Stored dataset items
____
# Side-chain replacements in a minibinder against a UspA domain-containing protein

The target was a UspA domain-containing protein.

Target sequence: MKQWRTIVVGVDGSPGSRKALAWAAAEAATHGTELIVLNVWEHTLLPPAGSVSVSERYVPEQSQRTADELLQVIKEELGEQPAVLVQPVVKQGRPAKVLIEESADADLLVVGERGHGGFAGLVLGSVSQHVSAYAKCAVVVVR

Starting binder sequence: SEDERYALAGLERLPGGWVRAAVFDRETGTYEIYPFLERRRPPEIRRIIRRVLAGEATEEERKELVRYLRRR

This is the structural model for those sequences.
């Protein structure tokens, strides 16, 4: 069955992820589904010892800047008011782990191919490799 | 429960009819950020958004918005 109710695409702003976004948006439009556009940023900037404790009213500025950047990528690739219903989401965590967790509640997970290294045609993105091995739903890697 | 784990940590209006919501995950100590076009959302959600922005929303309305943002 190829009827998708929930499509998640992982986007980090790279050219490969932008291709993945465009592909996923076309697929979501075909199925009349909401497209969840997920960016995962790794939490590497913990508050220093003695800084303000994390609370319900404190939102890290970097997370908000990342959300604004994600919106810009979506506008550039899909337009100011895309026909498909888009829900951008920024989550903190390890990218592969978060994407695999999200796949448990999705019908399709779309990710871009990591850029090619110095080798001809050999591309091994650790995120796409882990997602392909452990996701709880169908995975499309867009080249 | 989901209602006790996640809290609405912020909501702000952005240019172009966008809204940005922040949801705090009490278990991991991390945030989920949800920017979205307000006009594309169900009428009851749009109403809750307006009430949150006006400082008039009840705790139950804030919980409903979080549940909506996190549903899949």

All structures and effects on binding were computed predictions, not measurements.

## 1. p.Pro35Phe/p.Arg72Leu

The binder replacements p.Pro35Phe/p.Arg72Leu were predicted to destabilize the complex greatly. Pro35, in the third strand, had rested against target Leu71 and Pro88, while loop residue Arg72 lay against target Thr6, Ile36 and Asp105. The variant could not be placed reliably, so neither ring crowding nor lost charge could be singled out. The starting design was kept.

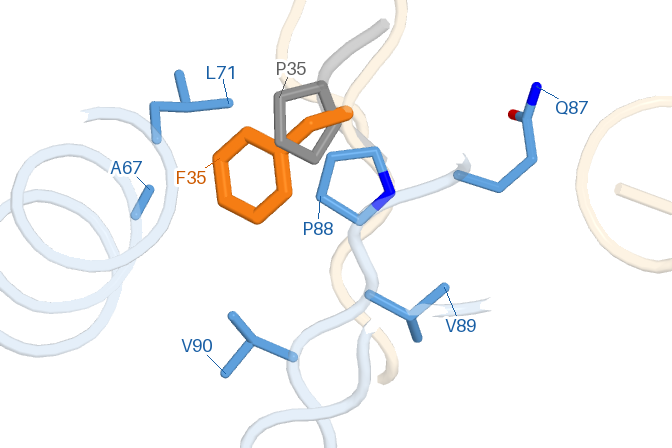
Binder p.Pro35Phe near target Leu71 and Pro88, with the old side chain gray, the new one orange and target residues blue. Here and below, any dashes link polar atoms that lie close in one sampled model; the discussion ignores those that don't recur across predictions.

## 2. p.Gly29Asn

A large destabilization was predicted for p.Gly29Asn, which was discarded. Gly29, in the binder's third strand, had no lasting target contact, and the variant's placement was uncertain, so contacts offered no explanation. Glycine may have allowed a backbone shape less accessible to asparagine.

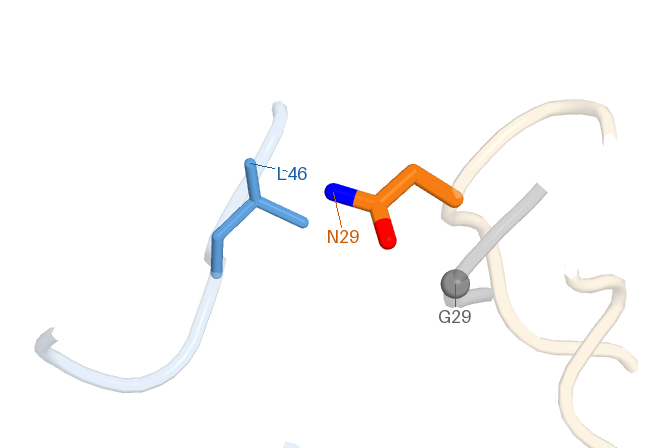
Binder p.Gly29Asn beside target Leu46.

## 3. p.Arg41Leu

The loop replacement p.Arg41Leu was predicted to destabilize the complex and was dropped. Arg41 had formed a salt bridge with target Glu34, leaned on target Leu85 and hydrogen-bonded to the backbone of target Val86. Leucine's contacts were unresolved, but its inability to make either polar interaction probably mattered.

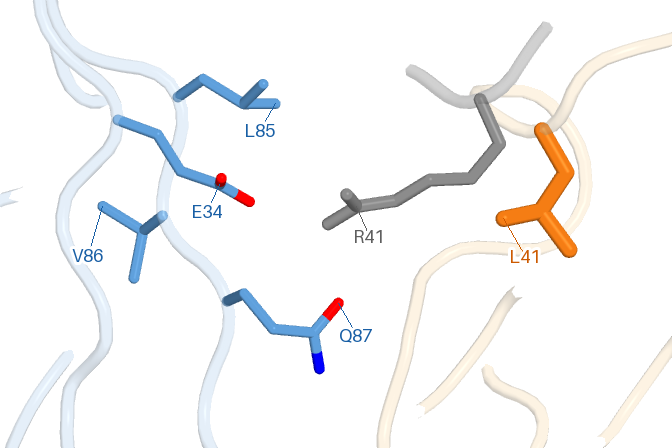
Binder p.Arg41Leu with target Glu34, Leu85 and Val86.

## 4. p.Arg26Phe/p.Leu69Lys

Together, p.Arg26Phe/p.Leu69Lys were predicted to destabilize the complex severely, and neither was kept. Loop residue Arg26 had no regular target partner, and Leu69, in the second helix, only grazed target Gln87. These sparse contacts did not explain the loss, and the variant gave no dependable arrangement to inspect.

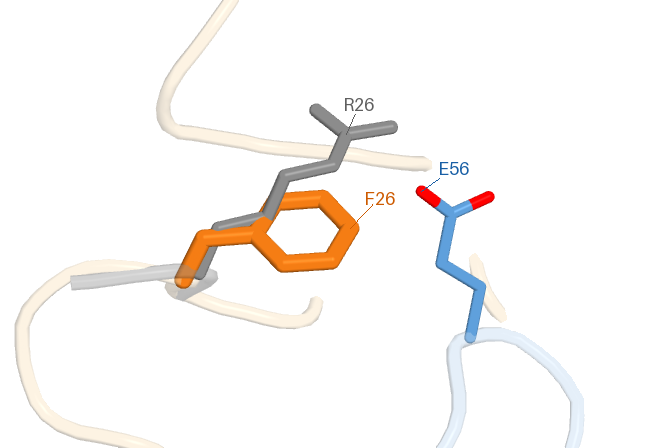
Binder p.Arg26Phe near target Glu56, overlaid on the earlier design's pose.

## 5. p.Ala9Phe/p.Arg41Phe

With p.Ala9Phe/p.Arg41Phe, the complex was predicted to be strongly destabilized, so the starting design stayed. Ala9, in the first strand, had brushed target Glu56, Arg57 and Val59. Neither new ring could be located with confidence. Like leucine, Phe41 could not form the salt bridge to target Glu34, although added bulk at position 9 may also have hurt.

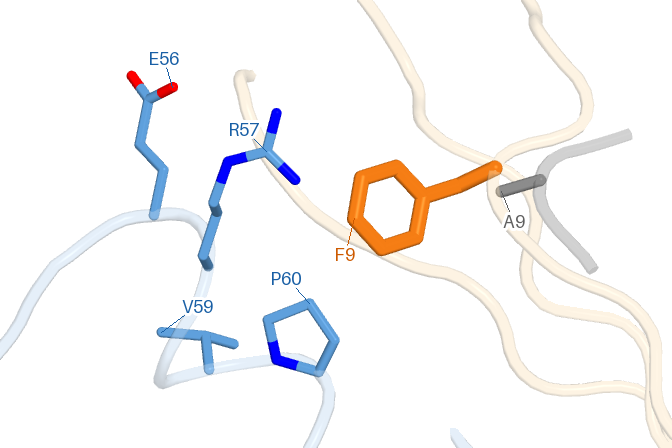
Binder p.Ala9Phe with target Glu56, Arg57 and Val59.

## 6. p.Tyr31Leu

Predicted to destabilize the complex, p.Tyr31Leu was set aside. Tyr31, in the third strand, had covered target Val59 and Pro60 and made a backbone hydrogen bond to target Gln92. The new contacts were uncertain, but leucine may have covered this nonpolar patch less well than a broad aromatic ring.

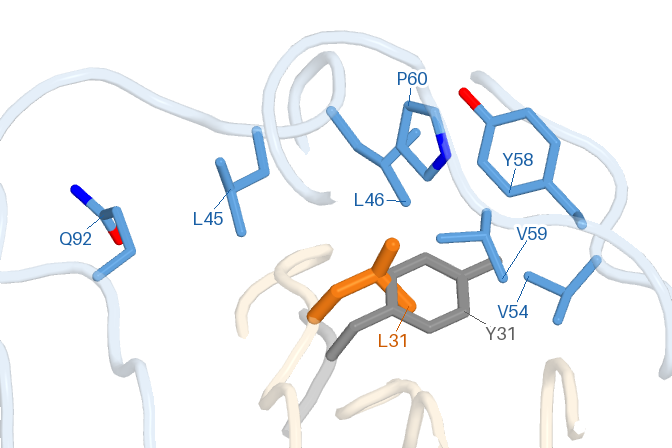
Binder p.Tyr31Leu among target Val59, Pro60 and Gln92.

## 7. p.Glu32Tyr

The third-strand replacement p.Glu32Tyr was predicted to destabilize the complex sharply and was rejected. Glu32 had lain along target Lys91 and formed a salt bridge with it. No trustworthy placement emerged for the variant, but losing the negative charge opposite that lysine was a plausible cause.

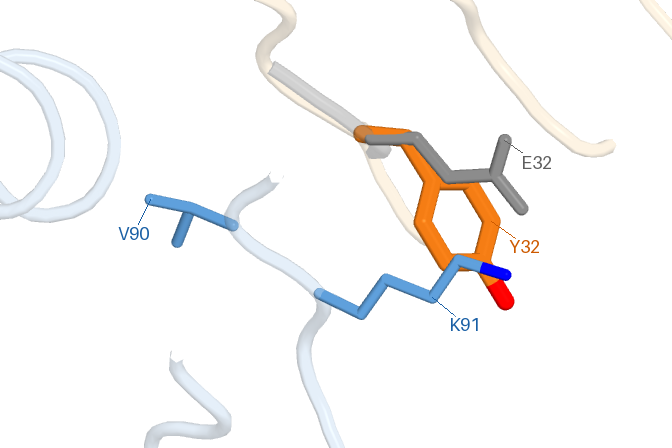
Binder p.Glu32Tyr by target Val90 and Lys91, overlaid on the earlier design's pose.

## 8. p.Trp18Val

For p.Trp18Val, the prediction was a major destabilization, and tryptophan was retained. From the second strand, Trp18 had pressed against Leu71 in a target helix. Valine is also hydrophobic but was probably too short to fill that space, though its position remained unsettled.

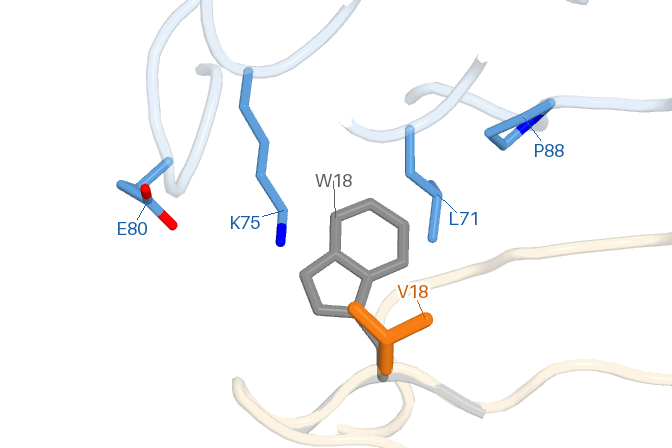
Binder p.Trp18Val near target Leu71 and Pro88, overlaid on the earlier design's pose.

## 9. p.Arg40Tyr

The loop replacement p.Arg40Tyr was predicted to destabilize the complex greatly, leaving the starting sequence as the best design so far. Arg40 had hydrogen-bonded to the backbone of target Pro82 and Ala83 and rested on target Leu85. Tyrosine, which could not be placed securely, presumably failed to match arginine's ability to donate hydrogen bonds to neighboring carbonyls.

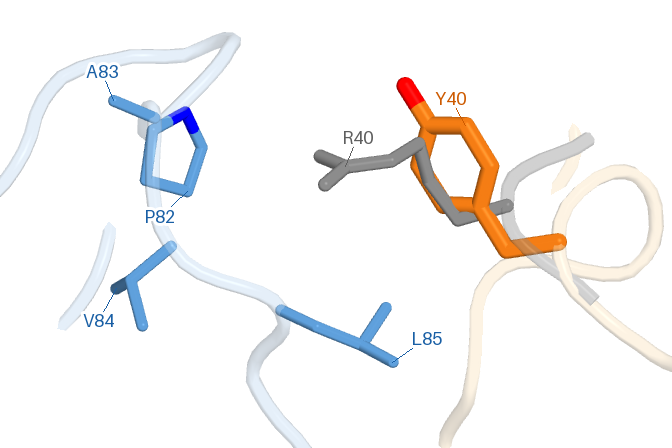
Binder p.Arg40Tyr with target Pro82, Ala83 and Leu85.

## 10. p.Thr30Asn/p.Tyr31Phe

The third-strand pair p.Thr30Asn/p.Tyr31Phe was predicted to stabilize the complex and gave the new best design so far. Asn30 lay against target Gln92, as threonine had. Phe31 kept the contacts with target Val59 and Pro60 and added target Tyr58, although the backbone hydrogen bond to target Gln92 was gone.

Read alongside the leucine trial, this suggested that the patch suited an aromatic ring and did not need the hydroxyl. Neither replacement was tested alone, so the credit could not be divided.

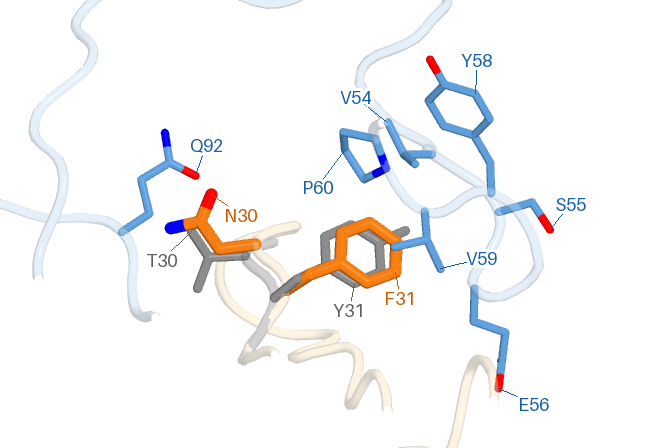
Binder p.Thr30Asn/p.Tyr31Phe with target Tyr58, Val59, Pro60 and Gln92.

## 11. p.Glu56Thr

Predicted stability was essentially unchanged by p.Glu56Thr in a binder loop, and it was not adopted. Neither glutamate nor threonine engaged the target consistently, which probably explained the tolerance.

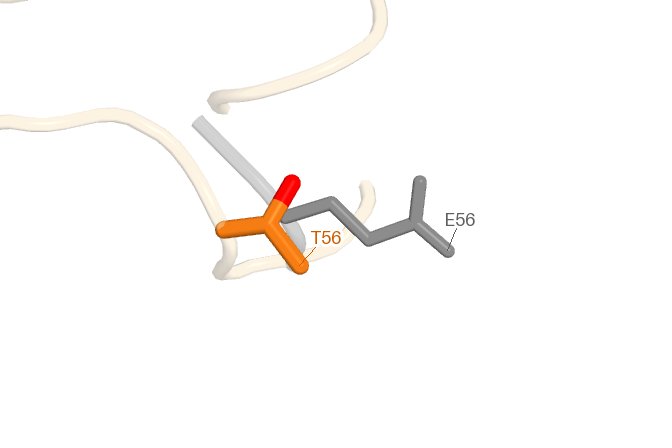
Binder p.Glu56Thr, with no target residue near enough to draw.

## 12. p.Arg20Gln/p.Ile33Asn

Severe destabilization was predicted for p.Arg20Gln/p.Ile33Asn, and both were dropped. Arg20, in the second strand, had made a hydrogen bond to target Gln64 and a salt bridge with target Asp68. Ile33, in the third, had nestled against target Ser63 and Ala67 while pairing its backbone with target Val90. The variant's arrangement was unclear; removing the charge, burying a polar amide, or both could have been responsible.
____
= Exercise aim =
Write out all of the records above. Keep them exact and leave out the pictures.

= Solution for this exercise =
# Side-chain replacements in a minibinder against a UspA domain-containing protein

The target was a UspA domain-containing protein.

Target sequence: MKQWRTIVVGVDGSPGSRKALAWAAAEAATHGTELIVLNVWEHTLLPPAGSVSVSERYVPEQSQRTADELLQVIKEELGEQPAVLVQPVVKQGRPAKVLIEESADADLLVVGERGHGGFAGLVLGSVSQHVSAYAKCAVVVVR

Starting binder sequence: SEDERYALAGLERLPGGWVRAAVFDRETGTYEIYPFLERRRPPEIRRIIRRVLAGEATEEERKELVRYLRRR

This is the structural model for those sequences.
């Protein structure tokens, strides 16, 4: 069955992820589904010892800047008011782990191919490799 | 429960009819950020958004918005 109710695409702003976004948006439009556009940023900037404790009213500025950047990528690739219903989401965590967790509640997970290294045609993105091995739903890697 | 784990940590209006919501995950100590076009959302959600922005929303309305943002 190829009827998708929930499509998640992982986007980090790279050219490969932008291709993945465009592909996923076309697929979501075909199925009349909401497209969840997920960016995962790794939490590497913990508050220093003695800084303000994390609370319900404190939102890290970097997370908000990342959300604004994600919106810009979506506008550039899909337009100011895309026909498909888009829900951008920024989550903190390890990218592969978060994407695999999200796949448990999705019908399709779309990710871009990591850029090619110095080798001809050999591309091994650790995120796409882990997602392909452990996701709880169908995975499309867009080249 | 989901209602006790996640809290609405912020909501702000952005240019172009966008809204940005922040949801705090009490278990991991991390945030989920949800920017979205307000006009594309169900009428009851749009109403809750307006009430949150006006400082008039009840705790139950804030919980409903979080549940909506996190549903899949």

All structures and effects on binding were computed predictions, not measurements.

## 1. p.Pro35Phe/p.Arg72Leu

The binder replacements p.Pro35Phe/p.Arg72Leu were predicted to destabilize the complex greatly. Pro35, in the third strand, had rested against target Leu71 and Pro88, while loop residue Arg72 lay against target Thr6, Ile36 and Asp105. The variant could not be placed reliably, so neither ring crowding nor lost charge could be singled out. The starting design was kept.

Binder p.Pro35Phe near target Leu71 and Pro88, with the old side chain gray, the new one orange and target residues blue. Here and below, any dashes link polar atoms that lie close in one sampled model; the discussion ignores those that don't recur across predictions.

## 2. p.Gly29Asn

A large destabilization was predicted for p.Gly29Asn, which was discarded. Gly29, in the binder's third strand, had no lasting target contact, and the variant's placement was uncertain, so contacts offered no explanation. Glycine may have allowed a backbone shape less accessible to asparagine.

Binder p.Gly29Asn beside target Leu46.

## 3. p.Arg41Leu

The loop replacement p.Arg41Leu was predicted to destabilize the complex and was dropped. Arg41 had formed a salt bridge with target Glu34, leaned on target Leu85 and hydrogen-bonded to the backbone of target Val86. Leucine's contacts were unresolved, but its inability to make either polar interaction probably mattered.

Binder p.Arg41Leu with target Glu34, Leu85 and Val86.

## 4. p.Arg26Phe/p.Leu69Lys

Together, p.Arg26Phe/p.Leu69Lys were predicted to destabilize the complex severely, and neither was kept. Loop residue Arg26 had no regular target partner, and Leu69, in the second helix, only grazed target Gln87. These sparse contacts did not explain the loss, and the variant gave no dependable arrangement to inspect.

Binder p.Arg26Phe near target Glu56, overlaid on the earlier design's pose.

## 5. p.Ala9Phe/p.Arg41Phe

With p.Ala9Phe/p.Arg41Phe, the complex was predicted to be strongly destabilized, so the starting design stayed. Ala9, in the first strand, had brushed target Glu56, Arg57 and Val59. Neither new ring could be located with confidence. Like leucine, Phe41 could not form the salt bridge to target Glu34, although added bulk at position 9 may also have hurt.

Binder p.Ala9Phe with target Glu56, Arg57 and Val59.

## 6. p.Tyr31Leu

Predicted to destabilize the complex, p.Tyr31Leu was set aside. Tyr31, in the third strand, had covered target Val59 and Pro60 and made a backbone hydrogen bond to target Gln92. The new contacts were uncertain, but leucine may have covered this nonpolar patch less well than a broad aromatic ring.

Binder p.Tyr31Leu among target Val59, Pro60 and Gln92.

## 7. p.Glu32Tyr

The third-strand replacement p.Glu32Tyr was predicted to destabilize the complex sharply and was rejected. Glu32 had lain along target Lys91 and formed a salt bridge with it. No trustworthy placement emerged for the variant, but losing the negative charge opposite that lysine was a plausible cause.

Binder p.Glu32Tyr by target Val90 and Lys91, overlaid on the earlier design's pose.

## 8. p.Trp18Val

For p.Trp18Val, the prediction was a major destabilization, and tryptophan was retained. From the second strand, Trp18 had pressed against Leu71 in a target helix. Valine is also hydrophobic but was probably too short to fill that space, though its position remained unsettled.

Binder p.Trp18Val near target Leu71 and Pro88, overlaid on the earlier design's pose.

## 9. p.Arg40Tyr

The loop replacement p.Arg40Tyr was predicted to destabilize the complex greatly, leaving the starting sequence as the best design so far. Arg40 had hydrogen-bonded to the backbone of target Pro82 and Ala83 and rested on target Leu85. Tyrosine, which could not be placed securely, presumably failed to match arginine's ability to donate hydrogen bonds to neighboring carbonyls.

Binder p.Arg40Tyr with target Pro82, Ala83 and Leu85.

## 10. p.Thr30Asn/p.Tyr31Phe

The third-strand pair p.Thr30Asn/p.Tyr31Phe was predicted to stabilize the complex and gave the new best design so far. Asn30 lay against target Gln92, as threonine had. Phe31 kept the contacts with target Val59 and Pro60 and added target Tyr58, although the backbone hydrogen bond to target Gln92 was gone.

Read alongside the leucine trial, this suggested that the patch suited an aromatic ring and did not need the hydroxyl. Neither replacement was tested alone, so the credit could not be divided.

Binder p.Thr30Asn/p.Tyr31Phe with target Tyr58, Val59, Pro60 and Gln92.

## 11. p.Glu56Thr

Predicted stability was essentially unchanged by p.Glu56Thr in a binder loop, and it was not adopted. Neither glutamate nor threonine engaged the target consistently, which probably explained the tolerance.

Binder p.Glu56Thr, with no target residue near enough to draw.

## 12. p.Arg20Gln/p.Ile33Asn

Severe destabilization was predicted for p.Arg20Gln/p.Ile33Asn, and both were dropped. Arg20, in the second strand, had made a hydrogen bond to target Gln64 and a salt bridge with target Asp68. Ile33, in the third, had nestled against target Ser63 and Ala67 while pairing its backbone with target Val90. The variant's arrangement was unclear; removing the charge, burying a polar amide, or both could have been responsible.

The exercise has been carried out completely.